Our oil and gas industry does not simply need a rewrite of the previous bill. What is needed is a decent, long-term plan of action that ensures the viability of the oil and gas industry. As I have said before, if we continue as we are, then as the cost of petrol continues to increase so will our standard of living fall. Australia is blessed with abundant natural resources. What we are not blessed with is the vision to use those natural resources most effectively. We need a Commonwealth government that has a plan to reduce our reliance on foreign fuels. Surely, now that the President of the United States is running the argument that the US needs to reduce its reliance on foreign fuel and find alternatives, the Commonwealth government will wake up and confront the same issue.

Compare our approach to the oil issue with that of Sweden. Sweden has just announced the establishment of a committee made up of industrialists, academics, farmers, car makers, public servants and others, which will report to its parliament in several months. The aim of the Swedes is to replace all fossil fuels with renewable energy within 14 years. As their Minister for Sustainable Development has said:

A Sweden free of fossil fuels would give us enormous advantages, not least by reducing the impact from fluctuations in oil prices. The price of oil has tripled since 1996!

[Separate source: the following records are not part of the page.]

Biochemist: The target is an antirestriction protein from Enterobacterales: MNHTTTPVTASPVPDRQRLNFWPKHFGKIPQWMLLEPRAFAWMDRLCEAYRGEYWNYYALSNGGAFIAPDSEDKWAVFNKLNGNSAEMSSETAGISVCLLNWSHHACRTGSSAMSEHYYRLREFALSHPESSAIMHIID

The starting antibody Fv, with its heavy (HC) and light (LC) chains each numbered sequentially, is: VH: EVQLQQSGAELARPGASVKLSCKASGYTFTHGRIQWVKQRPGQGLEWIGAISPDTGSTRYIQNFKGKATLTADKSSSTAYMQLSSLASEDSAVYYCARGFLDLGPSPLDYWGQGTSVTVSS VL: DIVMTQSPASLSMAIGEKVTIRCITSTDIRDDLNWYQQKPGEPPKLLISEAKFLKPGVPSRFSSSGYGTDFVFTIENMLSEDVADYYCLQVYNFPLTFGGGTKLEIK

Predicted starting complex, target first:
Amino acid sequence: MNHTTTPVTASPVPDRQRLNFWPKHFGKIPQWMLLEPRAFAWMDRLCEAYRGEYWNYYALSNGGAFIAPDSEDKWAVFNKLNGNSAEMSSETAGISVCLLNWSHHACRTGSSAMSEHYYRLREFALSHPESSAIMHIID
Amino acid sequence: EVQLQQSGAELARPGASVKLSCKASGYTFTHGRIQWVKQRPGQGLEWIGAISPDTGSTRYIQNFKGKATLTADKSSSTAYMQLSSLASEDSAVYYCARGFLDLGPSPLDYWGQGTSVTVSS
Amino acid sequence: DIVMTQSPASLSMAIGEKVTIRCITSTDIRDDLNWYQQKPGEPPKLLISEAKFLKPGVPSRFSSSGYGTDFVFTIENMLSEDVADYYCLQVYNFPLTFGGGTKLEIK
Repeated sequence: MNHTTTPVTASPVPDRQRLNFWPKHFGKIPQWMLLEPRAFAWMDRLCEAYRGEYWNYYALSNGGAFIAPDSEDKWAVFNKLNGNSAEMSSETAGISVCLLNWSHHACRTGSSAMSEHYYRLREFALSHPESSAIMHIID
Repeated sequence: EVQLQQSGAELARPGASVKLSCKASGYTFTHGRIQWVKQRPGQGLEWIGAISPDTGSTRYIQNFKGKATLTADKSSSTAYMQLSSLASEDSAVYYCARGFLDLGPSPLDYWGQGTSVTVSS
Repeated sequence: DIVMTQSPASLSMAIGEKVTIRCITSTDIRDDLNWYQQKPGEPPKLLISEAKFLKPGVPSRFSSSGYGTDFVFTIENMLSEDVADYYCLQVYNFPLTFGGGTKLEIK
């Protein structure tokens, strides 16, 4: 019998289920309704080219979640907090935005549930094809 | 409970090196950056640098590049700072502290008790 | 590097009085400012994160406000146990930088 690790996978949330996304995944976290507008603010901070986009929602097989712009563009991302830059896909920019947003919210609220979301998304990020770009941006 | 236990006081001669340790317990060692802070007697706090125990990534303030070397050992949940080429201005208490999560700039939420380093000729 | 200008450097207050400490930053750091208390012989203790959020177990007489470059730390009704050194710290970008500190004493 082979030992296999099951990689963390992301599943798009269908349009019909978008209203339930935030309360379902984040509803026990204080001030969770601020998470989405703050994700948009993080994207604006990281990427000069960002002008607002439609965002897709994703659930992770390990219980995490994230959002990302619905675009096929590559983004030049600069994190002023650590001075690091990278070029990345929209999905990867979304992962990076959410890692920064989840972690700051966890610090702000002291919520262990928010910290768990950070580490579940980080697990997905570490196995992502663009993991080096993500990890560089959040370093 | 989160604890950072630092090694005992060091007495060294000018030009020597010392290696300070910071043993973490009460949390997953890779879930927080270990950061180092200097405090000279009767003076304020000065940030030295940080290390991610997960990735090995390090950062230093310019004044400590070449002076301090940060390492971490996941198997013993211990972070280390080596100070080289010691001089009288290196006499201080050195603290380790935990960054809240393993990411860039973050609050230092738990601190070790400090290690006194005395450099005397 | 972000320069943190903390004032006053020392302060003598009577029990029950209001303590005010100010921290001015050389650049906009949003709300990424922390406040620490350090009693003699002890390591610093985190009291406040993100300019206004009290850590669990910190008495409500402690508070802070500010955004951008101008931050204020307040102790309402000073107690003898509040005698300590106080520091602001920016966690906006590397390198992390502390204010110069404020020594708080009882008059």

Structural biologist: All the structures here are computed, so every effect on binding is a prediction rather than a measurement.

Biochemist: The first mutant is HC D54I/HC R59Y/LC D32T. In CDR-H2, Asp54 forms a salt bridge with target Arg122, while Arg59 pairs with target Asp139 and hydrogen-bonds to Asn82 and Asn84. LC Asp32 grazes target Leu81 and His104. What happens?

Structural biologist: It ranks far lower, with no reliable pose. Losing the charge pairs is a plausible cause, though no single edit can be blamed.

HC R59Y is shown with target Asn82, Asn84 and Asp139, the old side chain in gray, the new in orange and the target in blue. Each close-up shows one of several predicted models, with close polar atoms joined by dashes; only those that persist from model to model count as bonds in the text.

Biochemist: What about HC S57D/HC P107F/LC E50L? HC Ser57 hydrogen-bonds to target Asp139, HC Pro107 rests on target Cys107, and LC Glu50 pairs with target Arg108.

Consider the head start the Swedes already have: 20 per cent of all their energy needs in 2003 came from renewable resources. Only 32 per cent of their total energy came from oil, which was down from 77 per cent in 1970. Before Australia takes the option that some have called for, of considering nuclear energy, we should be following the lead of Sweden and beginning to plan for an economy that is not reliant on imported oil.

I would like to conclude my remarks by talking about the state of the oil and gas industry in Western Australia. In the last financial year, the growth of exports from WA’s oil and gas industry has soared. Crude petroleum oils were up $650 million, which is a more than 80 per cent increase over the previous year. Natural gas exports in the same year were up $337 million, or over 64 per cent from the previous year. Those figures speak for themselves. In the June quarter of 2005 the value of oil and gas exports from Western Australia was over $2.5 billion. That is just for one quarter. Currently in Western Australia over $10 billion worth of oil and gas projects are approved or awaiting approval. These are huge projects, which will continue to earn revenue for the Commonwealth and valuable export dollars for Australia. The state government of Western Australia is spending over $180 million on infrastructure projects in the north-west to support those industries. The Commonwealth, however, is spending nothing.

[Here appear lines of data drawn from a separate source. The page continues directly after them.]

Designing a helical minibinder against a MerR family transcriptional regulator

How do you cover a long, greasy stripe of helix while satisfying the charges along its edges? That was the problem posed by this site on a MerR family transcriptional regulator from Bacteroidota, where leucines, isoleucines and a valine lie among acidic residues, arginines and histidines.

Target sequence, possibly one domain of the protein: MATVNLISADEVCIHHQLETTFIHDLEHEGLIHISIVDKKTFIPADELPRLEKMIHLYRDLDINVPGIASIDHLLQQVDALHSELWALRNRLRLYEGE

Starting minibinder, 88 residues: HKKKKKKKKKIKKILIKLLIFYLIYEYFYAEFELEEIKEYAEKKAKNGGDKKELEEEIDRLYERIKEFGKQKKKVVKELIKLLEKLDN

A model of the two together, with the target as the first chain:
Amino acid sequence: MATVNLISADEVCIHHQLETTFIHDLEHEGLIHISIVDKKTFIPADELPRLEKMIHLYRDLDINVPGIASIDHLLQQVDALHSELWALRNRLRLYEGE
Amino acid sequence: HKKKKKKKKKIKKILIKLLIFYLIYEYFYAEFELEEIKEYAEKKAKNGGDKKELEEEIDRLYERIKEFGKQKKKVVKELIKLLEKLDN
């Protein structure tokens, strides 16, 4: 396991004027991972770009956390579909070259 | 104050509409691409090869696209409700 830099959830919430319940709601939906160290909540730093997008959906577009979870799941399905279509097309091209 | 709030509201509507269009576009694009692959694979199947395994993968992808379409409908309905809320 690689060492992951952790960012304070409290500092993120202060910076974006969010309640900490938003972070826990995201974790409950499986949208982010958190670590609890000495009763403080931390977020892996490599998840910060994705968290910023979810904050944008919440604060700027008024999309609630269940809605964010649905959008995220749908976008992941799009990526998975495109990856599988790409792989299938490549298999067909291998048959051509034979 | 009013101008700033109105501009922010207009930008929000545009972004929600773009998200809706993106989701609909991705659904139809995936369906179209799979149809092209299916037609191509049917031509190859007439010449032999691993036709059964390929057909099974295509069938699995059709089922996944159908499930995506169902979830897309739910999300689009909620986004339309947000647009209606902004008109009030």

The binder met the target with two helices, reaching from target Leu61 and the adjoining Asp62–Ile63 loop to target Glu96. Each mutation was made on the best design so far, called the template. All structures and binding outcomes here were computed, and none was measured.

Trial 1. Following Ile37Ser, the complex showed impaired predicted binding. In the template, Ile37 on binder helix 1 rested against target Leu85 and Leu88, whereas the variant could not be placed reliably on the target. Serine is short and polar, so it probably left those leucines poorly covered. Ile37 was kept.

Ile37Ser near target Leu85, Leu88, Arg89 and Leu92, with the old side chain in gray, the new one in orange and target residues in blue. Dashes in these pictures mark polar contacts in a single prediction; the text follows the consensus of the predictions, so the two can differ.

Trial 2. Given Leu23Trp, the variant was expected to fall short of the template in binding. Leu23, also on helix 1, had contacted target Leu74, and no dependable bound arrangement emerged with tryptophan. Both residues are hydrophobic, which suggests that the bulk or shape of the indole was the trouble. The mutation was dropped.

It is all good and well to rewrite the petroleum bill, but when is the Commonwealth going to put its money on the table for infrastructure projects that will support the ongoing growth of Australia’s oil and gas industry? I would like to place on the record the superb work that has been done by Alan Carpenter, now Premier of Western Australia but previously the minister for state development, and his predecessor Clive Brown, in encouraging the expansion of the oil and gas industries and ensuring that the state’s infrastructure plan meets the needs of those industries.

We have a unique opportunity to start working towards reducing our reliance on imported fuels. We must grasp this chance, which is provided on the back of the current resources boom, to build for Australia’s future. What is needed is a vision for the future, not a rewrite of existing legislation.